Trois questions à... Simha Arom

 

Il a fallu plusieurs années à l’ethnomusicologue Simha Arom pour décrypter la sophistication et les usages raffinés de la musique des Pygmées, qu’il a découverts lors d’un périple en Centrafrique. Décrypter la musique africaine n’est pas une mince affaire ! Pour l’auditeur européen, il est difficile de s’y retrouver dans ces rythmes et mélodies complexes qui ne ressemblent en rien à nos airs traditionnels. C’est pourquoi ces musiques fascinantes sont devenues un terrain de prédilection pour les ethnomusicologues, qui n’ont pas hésité à délaisser le confort moderne des villes pour se rendre dans les villages africains les plus reculés.

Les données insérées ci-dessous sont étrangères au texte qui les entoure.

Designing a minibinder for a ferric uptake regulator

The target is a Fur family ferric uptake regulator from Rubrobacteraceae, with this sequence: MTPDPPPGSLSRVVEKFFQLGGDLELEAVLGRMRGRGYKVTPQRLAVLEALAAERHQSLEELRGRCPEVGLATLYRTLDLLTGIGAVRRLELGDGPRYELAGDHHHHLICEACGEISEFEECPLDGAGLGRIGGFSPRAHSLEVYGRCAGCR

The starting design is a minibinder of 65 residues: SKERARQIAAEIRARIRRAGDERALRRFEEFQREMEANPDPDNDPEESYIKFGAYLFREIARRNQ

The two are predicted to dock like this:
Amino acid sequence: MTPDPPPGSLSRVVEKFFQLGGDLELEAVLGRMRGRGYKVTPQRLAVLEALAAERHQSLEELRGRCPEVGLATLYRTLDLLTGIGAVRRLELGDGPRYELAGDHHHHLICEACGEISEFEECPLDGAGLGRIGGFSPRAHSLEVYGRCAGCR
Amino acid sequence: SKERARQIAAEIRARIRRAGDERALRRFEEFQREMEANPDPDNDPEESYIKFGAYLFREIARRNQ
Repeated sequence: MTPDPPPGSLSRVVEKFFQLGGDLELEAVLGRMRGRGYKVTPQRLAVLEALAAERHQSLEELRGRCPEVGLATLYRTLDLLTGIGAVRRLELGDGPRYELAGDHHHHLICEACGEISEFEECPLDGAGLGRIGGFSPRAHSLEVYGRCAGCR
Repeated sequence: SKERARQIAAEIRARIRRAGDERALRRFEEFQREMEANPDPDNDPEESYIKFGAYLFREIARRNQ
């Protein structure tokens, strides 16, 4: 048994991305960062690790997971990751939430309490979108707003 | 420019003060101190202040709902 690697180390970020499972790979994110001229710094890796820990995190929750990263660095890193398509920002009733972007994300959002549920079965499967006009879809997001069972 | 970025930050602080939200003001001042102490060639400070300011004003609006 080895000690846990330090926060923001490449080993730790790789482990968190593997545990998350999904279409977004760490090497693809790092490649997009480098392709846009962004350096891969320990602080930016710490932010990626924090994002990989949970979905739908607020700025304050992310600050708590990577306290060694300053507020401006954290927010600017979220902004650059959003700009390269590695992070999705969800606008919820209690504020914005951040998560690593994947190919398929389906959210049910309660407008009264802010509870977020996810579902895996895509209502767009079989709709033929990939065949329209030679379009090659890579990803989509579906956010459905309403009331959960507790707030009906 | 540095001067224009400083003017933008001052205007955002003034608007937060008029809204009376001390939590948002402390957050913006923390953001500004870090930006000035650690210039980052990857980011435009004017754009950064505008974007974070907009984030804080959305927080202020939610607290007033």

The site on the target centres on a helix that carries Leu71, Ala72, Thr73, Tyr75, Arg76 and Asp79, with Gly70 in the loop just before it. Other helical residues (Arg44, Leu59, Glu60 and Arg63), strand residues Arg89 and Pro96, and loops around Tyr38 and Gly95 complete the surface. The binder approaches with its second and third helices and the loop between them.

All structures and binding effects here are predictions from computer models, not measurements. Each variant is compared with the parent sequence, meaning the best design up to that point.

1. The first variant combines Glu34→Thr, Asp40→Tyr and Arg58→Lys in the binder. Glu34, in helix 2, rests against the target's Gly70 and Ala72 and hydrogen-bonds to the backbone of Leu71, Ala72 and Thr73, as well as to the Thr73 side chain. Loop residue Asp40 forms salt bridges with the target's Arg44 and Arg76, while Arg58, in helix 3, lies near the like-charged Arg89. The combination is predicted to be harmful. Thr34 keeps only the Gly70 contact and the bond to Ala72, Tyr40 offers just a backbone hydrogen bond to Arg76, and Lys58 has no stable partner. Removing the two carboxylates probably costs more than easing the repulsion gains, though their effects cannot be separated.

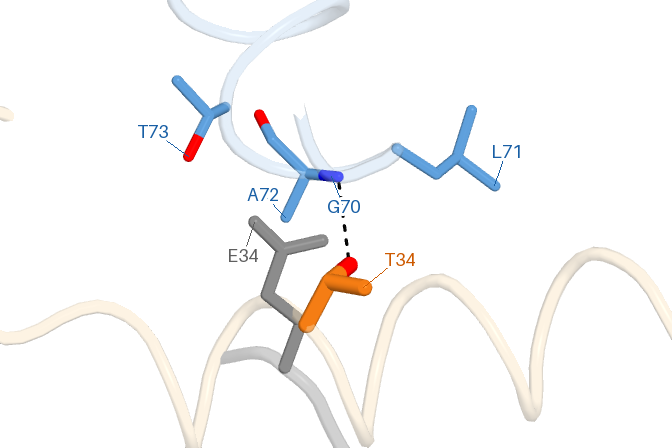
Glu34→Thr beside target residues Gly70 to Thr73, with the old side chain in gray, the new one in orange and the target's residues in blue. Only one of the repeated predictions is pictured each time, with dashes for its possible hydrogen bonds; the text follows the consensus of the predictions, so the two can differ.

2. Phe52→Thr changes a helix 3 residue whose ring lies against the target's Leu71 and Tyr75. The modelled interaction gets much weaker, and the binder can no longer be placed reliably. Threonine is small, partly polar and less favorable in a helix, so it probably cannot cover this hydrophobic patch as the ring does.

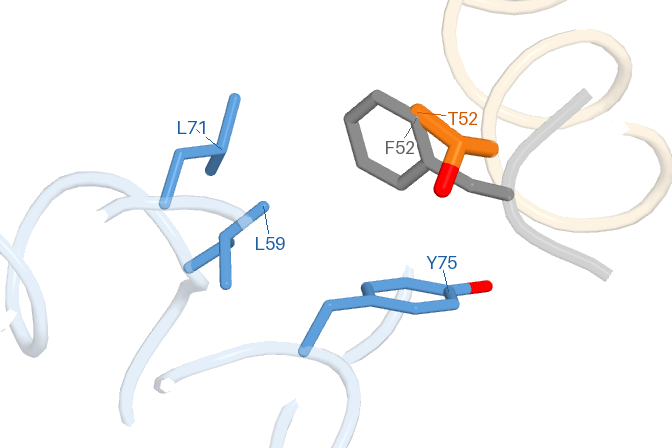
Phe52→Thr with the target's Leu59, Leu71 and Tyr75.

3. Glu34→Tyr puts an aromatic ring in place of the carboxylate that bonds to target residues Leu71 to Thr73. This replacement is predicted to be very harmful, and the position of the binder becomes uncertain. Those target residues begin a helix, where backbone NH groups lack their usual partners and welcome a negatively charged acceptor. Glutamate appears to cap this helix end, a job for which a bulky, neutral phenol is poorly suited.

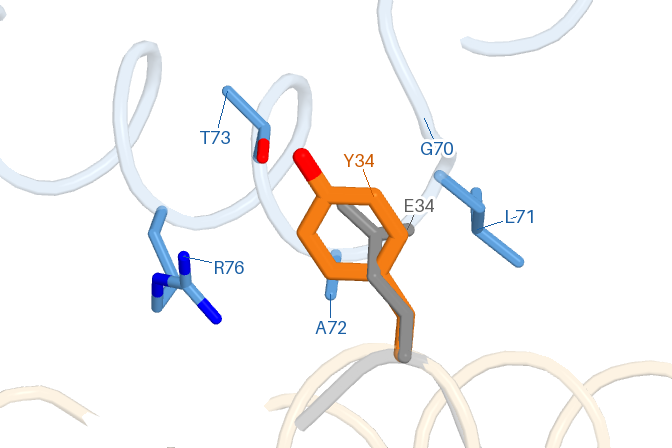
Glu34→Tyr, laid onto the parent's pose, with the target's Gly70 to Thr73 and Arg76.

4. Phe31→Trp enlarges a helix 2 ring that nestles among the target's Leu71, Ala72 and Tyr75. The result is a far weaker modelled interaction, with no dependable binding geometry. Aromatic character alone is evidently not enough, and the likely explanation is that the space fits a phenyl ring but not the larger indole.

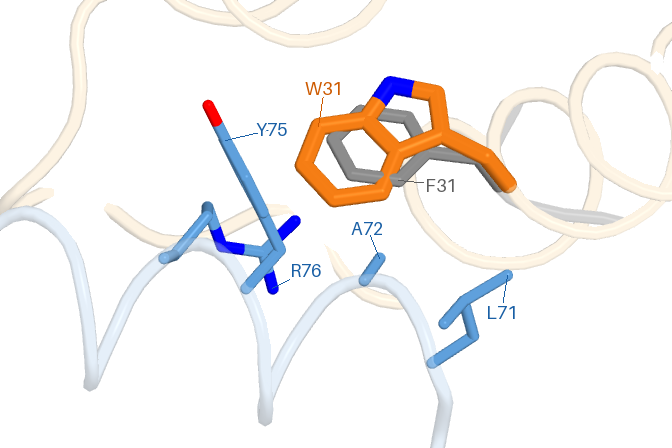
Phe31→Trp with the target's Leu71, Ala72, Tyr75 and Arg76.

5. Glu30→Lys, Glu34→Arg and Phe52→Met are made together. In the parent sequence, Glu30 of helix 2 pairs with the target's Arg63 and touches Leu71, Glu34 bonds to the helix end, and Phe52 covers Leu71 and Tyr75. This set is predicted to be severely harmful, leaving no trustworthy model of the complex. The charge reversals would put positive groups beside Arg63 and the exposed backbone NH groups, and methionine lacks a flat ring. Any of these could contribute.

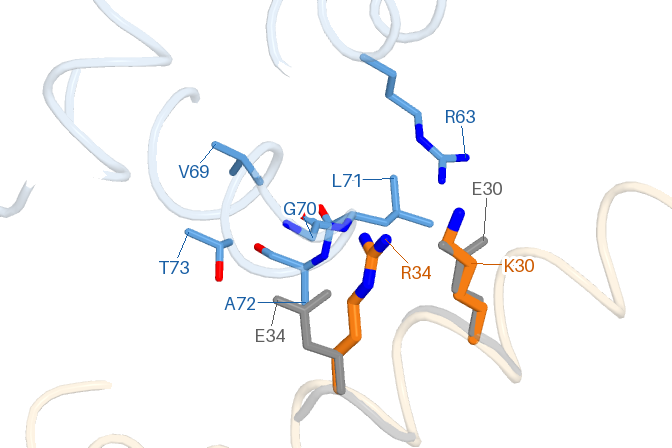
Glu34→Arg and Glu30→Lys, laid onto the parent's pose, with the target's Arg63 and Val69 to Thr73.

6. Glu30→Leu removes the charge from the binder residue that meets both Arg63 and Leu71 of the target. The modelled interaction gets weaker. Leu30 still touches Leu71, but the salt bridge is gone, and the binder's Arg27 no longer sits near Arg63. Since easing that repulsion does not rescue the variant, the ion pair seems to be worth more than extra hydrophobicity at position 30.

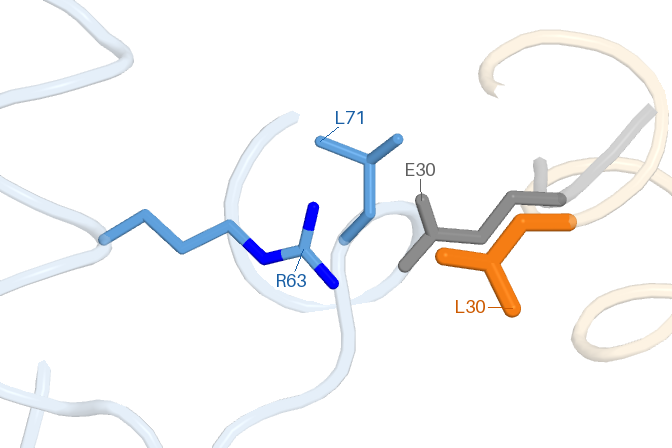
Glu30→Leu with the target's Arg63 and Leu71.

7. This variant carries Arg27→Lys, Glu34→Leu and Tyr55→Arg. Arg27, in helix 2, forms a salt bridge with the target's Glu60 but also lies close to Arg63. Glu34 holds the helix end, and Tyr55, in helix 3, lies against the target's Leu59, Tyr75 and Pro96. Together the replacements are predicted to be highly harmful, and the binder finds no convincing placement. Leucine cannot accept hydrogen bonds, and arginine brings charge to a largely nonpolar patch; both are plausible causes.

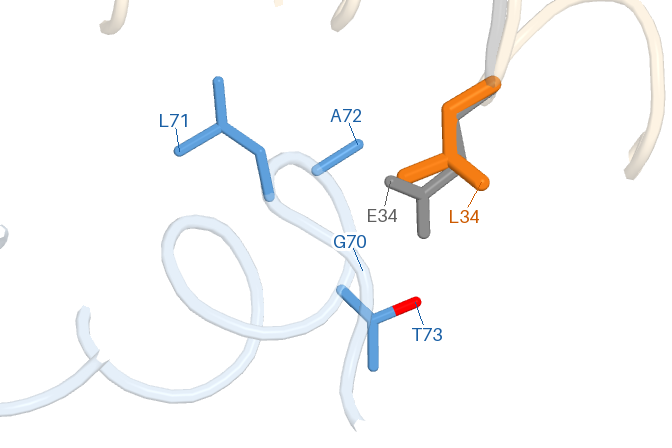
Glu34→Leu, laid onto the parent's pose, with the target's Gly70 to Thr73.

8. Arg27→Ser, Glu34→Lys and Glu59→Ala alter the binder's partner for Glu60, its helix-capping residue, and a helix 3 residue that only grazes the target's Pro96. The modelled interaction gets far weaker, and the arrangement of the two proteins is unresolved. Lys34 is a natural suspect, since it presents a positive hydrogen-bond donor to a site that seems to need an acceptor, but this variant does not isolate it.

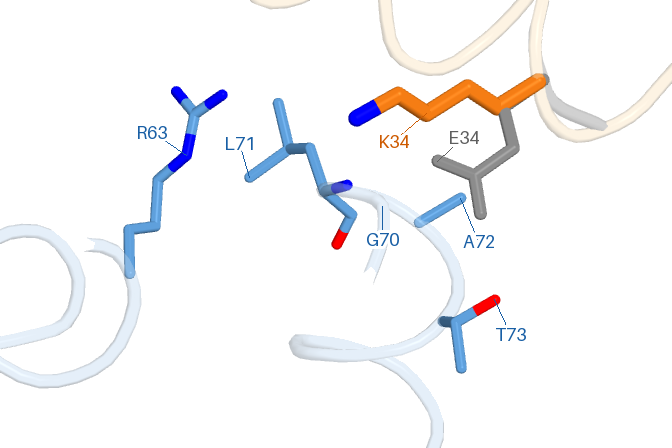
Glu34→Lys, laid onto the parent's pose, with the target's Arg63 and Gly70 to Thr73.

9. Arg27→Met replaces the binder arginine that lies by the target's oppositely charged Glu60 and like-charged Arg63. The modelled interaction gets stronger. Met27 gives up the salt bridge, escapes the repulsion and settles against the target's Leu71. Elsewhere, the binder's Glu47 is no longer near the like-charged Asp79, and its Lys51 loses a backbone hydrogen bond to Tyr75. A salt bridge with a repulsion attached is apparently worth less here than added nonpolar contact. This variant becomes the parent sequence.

Quel cheminement vous a amené à découvrir la musique des Pygmées
de Centrafrique ?

Jeune musicien classique, arrivant en Centrafrique en 1963, j’ai eu l’occasion de découvrir la musique d’un groupe pygmée qu’on avait fait venir à Bangui, la capitale, à l’occasion de la fête de l’indépendance. Cette musique m’avait profondément ému et avait suscité ma curiosité scientifique, étant donné son aspect particulièrement complexe. J’obtins du président de l’époque un blanc-seing pour créer un musée des arts et traditions populaires à Bangui, où je pourrais réunir des instruments, des parures de danse et des enregistrements sonores des musiques traditionnelles des différentes ethnies du pays. Je décidai alors de partir sur le terrain et allai séjourner chez les Pygmées Mbenzélé, à 600 km de Bangui. Là, j’ai commencé à enregistrer sur magnétophone ce qu’ils voulaient bien me chanter : je découvris ainsi la richesse de leur polyphonie et de leur polyrythmie. Plus tard, en 1971, j’ai choisi un groupe pygmée plus proche de Bangui, les Akas, qui n’avaient jamais été étudiés. J’ai trouvé là un grand campement, au sein duquel tout le monde était musicien : depuis, j’y suis revenu régulièrement pratiquement chaque année, jusqu’en 2000.

 


© sangonet.com
Simha Arom
Comment caractérisez-vous la musique pygmée ?
Le patrimoine musical pygmée est divisé en catégories distinctes, dont chacune est exclusivement liée à une circonstance précise de la vie en société, par exemple, les chants avant le départ à la chasse ou le chant pour bercer un enfant. J’ai alors entrepris de répertorier toutes ces catégories, leurs noms, leur nombre et leur contexte d’utilisation. Il s’agissait aussi de répondre à des questions relevant de la sémiologie musicale : peut-on établir une grammaire de ces musiques ? L’autre aspect de ma recherche était plus anthropologique : comment articuler chaque chant avec le contexte culturel et social ? Cette musique, orale et collective, réalisée sans chef et sans partition, qui se transmet de génération en génération, est très sophistiquée. J’ai découvert qu’il existait en général quatre parties chantées distinctes qui s’entremêlaient en un contrepoint extrêmement dense. Chaque chanteur choisit sa partie, mais est libre en cours de route de l’abandonner pour en reprendre une des trois autres : songez qu’il m’a fallu plusieurs années pour comprendre cela, c’est dire combien cette musique nous est difficile d’accès ! Par ailleurs, un même chant n’est jamais réalisé deux fois de façon identique, tant l’art de la variation, à partir d’une épure relativement simple, est développé.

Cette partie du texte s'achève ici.